В лесу тихо, рядом никого нет, и не видно, чтобы и поодаль кто-нибудь был, а голос…

"Что бы это такое? - озадачился Петр Кирилыч. - Ведь это… пожалуй…"

Уперся Петр Кирилыч против себя и в темноте скоро разглядел муравейник, а возле муравейника мохнатую кочку, из кочки этой идут по земле большие усы, на манер травы белоуса, над усами шапка, а под шапкой то ли зайчики от луны играют, то ли горят на Петра Кирилыча в самый упор большие да зеленые такие глаза, как у рыси, когда она на человека с елки засмотрится…

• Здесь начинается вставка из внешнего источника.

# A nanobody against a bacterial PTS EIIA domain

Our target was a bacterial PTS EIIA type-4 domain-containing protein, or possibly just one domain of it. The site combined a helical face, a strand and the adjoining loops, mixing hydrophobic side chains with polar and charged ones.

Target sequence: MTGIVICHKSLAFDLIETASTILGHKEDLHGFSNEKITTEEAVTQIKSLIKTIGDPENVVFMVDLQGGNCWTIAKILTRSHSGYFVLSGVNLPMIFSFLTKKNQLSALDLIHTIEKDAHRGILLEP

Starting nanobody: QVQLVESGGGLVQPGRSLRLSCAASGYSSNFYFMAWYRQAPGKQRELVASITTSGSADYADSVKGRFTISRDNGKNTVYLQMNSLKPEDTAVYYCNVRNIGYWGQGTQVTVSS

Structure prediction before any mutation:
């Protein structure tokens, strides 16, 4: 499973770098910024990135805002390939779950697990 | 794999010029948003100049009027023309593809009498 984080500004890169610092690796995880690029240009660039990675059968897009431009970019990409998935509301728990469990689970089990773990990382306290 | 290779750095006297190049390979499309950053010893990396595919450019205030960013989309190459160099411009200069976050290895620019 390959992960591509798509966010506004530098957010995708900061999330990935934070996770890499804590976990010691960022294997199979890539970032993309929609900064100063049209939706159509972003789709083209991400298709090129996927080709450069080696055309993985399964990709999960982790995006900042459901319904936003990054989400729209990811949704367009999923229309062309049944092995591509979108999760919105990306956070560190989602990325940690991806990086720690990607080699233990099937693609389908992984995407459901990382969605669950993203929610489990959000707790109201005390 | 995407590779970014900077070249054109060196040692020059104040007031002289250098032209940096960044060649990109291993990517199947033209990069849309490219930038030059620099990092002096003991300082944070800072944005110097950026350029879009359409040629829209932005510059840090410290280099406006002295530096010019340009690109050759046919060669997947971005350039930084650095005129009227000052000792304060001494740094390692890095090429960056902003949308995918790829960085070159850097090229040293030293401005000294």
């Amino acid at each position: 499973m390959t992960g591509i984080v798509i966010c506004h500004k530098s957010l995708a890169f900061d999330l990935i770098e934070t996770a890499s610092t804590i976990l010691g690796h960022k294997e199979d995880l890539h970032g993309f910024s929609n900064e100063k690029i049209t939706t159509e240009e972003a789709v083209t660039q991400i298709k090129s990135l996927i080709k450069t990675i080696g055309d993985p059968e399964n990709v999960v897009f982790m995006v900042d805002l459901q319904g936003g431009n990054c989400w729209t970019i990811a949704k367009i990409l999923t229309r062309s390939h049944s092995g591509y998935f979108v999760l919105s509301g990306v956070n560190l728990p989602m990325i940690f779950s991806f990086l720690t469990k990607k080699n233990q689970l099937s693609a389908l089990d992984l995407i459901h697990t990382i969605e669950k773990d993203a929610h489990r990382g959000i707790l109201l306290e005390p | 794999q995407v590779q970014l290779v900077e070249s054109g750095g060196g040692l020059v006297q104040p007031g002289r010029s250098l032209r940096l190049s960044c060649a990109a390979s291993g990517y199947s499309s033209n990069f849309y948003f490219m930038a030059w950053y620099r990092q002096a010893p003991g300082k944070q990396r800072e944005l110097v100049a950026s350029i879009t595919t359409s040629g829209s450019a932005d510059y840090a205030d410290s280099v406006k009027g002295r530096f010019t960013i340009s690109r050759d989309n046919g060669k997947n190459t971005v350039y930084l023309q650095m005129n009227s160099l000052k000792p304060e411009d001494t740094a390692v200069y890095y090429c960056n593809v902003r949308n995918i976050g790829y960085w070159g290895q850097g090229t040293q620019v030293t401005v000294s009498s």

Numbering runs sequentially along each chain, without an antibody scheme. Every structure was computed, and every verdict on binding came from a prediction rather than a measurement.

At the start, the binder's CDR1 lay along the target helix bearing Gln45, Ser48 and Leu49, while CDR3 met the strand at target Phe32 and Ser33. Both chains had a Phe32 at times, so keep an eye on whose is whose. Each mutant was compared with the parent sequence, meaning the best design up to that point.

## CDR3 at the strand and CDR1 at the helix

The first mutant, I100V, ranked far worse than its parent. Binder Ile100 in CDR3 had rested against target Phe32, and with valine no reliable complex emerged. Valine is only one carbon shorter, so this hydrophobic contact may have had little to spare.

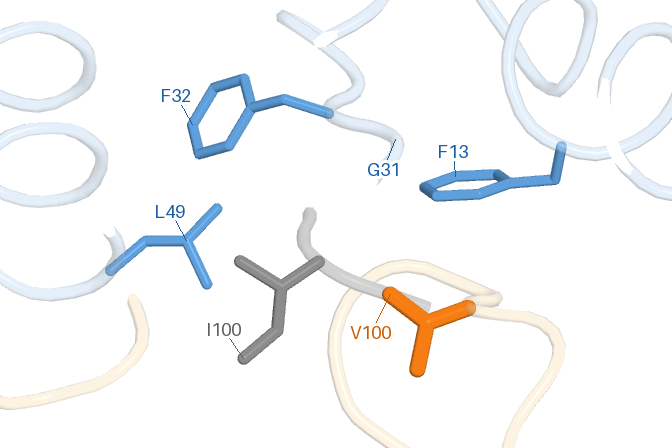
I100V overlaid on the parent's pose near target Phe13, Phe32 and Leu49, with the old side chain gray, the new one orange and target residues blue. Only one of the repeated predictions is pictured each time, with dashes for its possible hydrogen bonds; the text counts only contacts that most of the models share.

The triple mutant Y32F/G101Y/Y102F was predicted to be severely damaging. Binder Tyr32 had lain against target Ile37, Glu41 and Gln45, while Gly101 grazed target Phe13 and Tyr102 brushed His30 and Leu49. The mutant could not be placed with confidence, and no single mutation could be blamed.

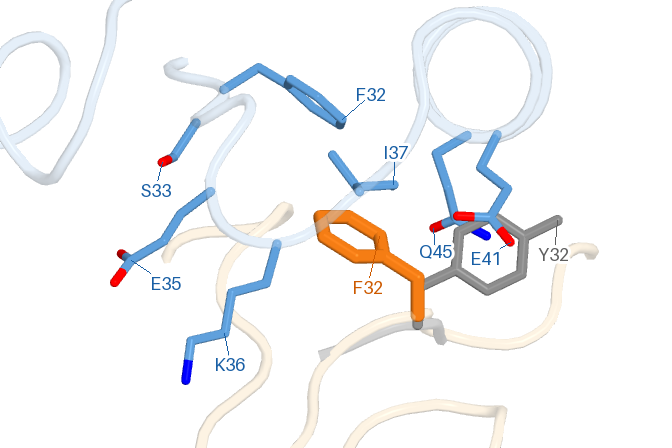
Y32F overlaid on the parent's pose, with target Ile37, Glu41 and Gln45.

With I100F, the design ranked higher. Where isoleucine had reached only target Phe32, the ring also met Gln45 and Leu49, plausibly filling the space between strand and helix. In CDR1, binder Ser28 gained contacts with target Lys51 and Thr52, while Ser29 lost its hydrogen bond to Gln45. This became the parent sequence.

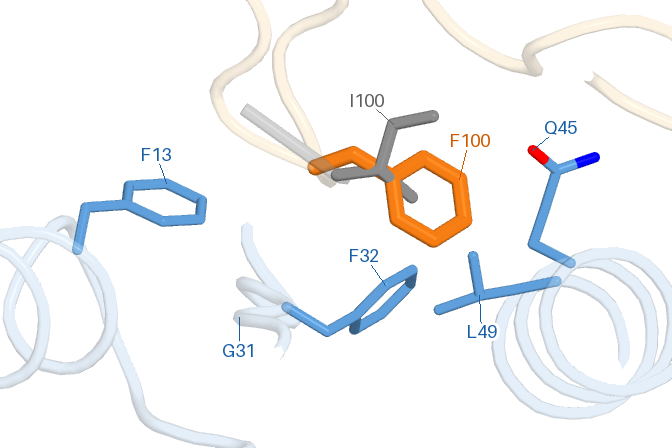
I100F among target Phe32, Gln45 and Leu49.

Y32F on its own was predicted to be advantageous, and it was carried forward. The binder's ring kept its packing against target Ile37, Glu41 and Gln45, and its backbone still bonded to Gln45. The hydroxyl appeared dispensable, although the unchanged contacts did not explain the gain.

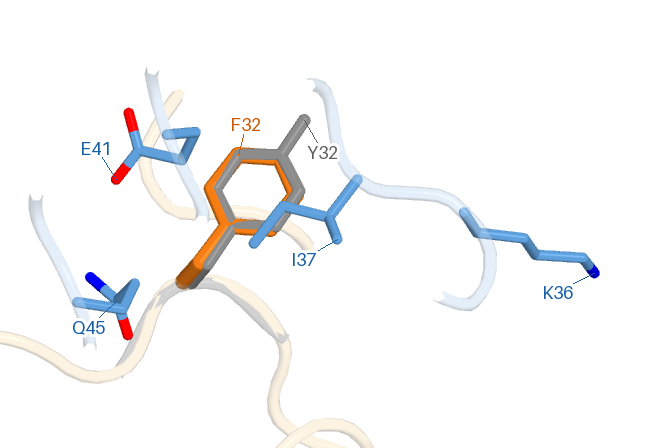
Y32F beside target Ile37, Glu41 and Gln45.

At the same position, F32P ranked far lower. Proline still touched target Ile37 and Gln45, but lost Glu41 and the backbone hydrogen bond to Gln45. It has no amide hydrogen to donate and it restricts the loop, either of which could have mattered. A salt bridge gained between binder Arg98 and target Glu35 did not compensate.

- Ты что за пыхто? - отважился Петр Кирилыч спросить. - Ты что, говорю я, за человек будешь? - повторил Петр Кирилыч погромче, потому что ответа никакого не получил…

В лесу стало еще тише, и по небу запрыгали звезды, и месяц стронулся с места и покатился под синюю гору, во всю мочь обливая еловые лапы зелено-искристым светом…

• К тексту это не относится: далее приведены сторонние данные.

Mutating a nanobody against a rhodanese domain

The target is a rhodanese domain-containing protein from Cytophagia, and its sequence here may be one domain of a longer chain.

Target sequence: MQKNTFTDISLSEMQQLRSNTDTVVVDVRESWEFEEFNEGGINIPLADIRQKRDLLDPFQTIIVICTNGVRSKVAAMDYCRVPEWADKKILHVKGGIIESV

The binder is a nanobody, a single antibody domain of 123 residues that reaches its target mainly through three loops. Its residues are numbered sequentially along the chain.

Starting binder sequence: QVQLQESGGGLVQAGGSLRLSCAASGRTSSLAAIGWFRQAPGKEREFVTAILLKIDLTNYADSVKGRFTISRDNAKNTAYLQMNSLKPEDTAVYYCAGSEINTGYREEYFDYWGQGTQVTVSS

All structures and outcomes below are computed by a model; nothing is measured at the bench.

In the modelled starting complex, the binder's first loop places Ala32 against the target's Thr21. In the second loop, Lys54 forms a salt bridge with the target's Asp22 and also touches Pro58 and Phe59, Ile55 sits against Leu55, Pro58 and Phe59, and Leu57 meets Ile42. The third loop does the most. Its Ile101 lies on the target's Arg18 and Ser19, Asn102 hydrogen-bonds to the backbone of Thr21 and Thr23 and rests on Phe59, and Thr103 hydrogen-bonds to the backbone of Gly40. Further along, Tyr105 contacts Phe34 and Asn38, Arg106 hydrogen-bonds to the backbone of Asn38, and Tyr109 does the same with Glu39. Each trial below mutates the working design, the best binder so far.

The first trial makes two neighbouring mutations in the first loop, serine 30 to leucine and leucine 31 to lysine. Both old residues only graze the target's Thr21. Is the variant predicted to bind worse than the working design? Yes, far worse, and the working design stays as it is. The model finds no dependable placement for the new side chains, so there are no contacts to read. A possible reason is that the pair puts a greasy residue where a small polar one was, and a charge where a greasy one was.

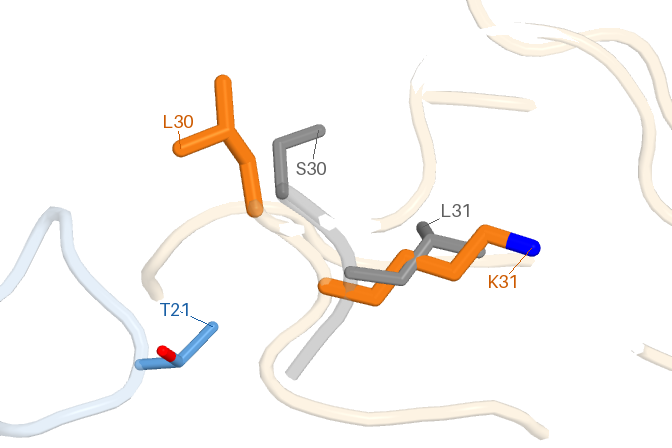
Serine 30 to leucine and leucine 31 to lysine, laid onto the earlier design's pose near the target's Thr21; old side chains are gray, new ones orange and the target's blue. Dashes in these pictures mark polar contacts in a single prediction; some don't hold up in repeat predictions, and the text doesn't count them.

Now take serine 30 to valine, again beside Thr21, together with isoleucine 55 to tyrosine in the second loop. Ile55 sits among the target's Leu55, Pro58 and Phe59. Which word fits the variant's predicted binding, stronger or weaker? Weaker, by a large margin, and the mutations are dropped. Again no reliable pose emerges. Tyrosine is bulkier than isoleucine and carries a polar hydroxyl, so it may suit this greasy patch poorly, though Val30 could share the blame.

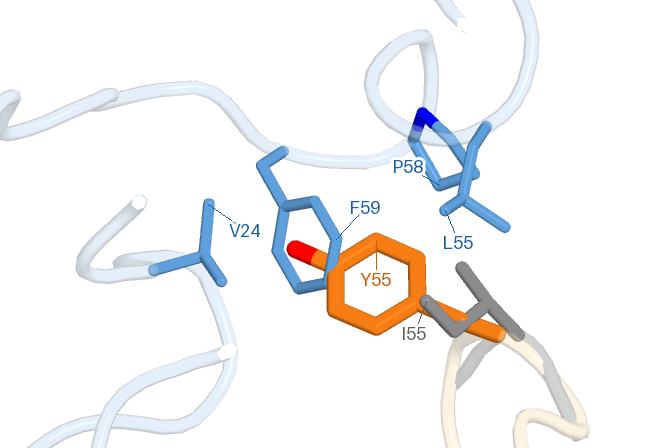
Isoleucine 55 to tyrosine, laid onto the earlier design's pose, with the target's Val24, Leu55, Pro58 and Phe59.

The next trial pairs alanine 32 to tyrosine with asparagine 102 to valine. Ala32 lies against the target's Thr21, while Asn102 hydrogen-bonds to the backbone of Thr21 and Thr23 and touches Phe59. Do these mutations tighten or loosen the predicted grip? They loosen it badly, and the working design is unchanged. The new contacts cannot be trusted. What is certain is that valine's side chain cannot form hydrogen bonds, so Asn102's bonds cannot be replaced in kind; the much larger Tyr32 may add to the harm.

- Я… не чело… век! - вдруг отвечает кочка.

- О-о!.. Что же ты, баба, что ли? - опять спрашивает Петр Кирилыч.

- Нет, Петр Кирилыч, и не баба… - говорит опять кочка, - я не баба и не мужик, - говорит, - а что-то вроде того и другого!

- Ну, уж это ты немного… того!..

- Ничего даже не того… Я - твой сват!..

- Вижу, что сват… потому больно… усат!..

- Как хочешь… Только такого свата тебе не найти…

- Где тут!

Петр Кирилыч приподнялся на локтях, чтобы получше разглядеть, и стало почему-то ему ни капельки не страшно, потому что голос такой умильный да ласковый, а откуда он идет, пока хорошо не поймешь…

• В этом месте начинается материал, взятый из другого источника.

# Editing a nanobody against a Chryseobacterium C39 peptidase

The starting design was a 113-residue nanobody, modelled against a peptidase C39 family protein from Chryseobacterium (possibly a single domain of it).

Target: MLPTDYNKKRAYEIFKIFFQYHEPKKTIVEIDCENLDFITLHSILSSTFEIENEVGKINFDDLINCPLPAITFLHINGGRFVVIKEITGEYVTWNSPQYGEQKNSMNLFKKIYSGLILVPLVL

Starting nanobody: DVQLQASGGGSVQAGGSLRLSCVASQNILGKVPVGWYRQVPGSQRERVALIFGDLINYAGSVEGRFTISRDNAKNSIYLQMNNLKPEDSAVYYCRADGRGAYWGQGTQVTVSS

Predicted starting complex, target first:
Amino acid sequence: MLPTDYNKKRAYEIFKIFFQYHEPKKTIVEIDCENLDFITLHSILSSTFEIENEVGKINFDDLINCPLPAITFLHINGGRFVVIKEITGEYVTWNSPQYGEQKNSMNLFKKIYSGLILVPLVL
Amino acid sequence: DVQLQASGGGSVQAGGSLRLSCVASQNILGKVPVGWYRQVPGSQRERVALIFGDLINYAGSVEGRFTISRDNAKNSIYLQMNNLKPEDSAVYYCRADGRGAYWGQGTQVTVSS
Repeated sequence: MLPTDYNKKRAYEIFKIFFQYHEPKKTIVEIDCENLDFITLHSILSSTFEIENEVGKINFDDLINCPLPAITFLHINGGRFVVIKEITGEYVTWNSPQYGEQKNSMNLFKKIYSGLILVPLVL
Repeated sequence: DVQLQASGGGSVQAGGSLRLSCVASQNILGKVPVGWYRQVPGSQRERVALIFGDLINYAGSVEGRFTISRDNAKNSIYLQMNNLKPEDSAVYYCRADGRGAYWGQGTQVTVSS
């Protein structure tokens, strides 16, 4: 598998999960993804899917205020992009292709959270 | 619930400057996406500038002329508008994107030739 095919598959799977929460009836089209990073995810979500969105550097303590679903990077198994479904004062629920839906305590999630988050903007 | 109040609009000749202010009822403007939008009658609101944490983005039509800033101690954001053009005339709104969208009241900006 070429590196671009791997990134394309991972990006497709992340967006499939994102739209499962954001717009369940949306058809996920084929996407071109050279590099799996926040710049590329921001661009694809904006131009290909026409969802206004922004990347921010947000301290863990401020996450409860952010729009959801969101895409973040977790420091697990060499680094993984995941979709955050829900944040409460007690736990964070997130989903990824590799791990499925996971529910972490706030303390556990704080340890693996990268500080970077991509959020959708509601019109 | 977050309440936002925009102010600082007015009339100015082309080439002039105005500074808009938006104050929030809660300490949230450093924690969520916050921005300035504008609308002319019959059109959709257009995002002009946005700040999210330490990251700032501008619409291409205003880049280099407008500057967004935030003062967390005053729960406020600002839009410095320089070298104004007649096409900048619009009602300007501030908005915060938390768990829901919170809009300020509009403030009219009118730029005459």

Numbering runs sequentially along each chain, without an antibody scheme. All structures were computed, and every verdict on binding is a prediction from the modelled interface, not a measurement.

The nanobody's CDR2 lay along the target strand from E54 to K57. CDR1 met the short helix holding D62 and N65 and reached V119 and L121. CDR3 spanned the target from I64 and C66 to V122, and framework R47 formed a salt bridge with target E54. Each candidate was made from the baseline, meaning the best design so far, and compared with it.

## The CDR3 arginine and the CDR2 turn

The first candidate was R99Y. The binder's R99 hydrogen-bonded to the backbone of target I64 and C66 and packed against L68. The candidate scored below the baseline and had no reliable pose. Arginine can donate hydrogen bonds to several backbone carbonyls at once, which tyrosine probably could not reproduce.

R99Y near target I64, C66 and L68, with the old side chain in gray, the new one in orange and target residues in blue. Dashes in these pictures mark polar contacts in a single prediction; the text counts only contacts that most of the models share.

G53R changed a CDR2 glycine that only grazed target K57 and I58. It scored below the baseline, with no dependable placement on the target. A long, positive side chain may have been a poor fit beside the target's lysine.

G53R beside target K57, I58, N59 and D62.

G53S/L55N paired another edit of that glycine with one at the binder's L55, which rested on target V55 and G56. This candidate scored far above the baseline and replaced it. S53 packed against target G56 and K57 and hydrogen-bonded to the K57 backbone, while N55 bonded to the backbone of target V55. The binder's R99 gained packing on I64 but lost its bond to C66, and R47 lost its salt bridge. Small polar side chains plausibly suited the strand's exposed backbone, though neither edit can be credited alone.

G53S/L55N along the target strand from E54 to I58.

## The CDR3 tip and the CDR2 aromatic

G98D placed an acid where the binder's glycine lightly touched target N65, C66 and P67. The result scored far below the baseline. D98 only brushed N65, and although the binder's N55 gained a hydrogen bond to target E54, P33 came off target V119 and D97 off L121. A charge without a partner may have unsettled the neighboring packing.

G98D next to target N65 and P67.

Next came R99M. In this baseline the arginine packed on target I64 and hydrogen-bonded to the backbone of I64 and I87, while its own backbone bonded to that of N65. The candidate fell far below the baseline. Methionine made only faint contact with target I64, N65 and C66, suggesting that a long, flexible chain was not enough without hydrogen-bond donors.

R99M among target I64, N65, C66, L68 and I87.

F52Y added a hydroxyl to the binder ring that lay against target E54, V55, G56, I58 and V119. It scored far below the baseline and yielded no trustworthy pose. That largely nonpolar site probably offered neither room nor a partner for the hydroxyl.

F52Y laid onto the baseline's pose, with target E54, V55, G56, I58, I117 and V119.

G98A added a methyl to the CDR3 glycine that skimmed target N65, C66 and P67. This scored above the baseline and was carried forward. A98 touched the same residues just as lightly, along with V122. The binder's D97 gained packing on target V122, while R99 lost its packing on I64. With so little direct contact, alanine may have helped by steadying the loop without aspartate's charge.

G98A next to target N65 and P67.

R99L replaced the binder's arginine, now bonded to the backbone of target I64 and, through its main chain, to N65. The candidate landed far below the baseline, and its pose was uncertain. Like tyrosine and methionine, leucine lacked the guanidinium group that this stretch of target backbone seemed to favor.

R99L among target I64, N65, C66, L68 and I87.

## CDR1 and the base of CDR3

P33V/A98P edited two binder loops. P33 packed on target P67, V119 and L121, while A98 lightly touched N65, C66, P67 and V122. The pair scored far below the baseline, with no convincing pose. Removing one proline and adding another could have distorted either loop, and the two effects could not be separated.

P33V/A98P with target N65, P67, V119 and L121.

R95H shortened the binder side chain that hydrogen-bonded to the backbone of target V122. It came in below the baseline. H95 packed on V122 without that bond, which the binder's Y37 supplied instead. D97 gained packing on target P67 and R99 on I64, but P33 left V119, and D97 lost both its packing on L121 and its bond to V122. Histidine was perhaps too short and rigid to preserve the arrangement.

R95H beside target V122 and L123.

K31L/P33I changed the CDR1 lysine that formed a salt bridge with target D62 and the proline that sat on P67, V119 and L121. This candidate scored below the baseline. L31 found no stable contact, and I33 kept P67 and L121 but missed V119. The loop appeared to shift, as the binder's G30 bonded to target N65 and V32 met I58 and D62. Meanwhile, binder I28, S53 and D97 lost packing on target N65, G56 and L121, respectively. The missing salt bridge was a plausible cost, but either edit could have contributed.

- Я, - слышит опять Петр Кирилыч, - вижу твое положение и готов тебе поелику помочь… Вот только если ты будешь согласен…

- Вот мать честная!..

- Тогда мы это дело живо обделаем… Чего проще - найти тещу? Так хочешь?..

- Да как же не хотеть: от меня все девки морды воротят!..

- Это что… будешь, Петр Кирилыч, не балакирь… а кум королю!..

- Только вот невестка говорит, что жар упустил - ничего, пожалуй, не выйдет!..

- Выйдет… Я хочу тебе посватать… дубенскую девку!..

- Что ты?.. Да она ведь утопит!..

- Не утопит у нас… я скажу, так не утопит!..[5]

- Ну, если так, - говорит Петр Кирилыч, - тогда нешто бы… А она… то есть эта самая девка… как?… Ничего?.. Красивая?..

- Как кобыла сивая… Да ты разве ничего не знаешь про… дубенскую девку?..

- Слыхать вроде как слышал, а чтобы наверное что-нибудь, так не скажу, потому что не люблю много врать, как другие!..

- Правильно, Петр Кирилыч, говоришь: у людской породы язык нехороший, вранливый… Ну-ка, вставай, да пойдем, Петр Кирилыч, а то скоро на Чертухине будут петухи петь!..

Петр Кирилыч вскочил с земли и тут-то и разглядел хорошо, кто это ему собрался высватать дубенскую девку и какие они на самом-то деле бывают. Петр Кирилыч потом говорил, что много про них в деревнях идет пустой болтовни и что совсем они, совсем на самом-то деле бывают другие…


ДУБЕНСКАЯ ДЕВКА

Что у мужика деревенского язык, что у серой коровы на шее ботало, все едино!..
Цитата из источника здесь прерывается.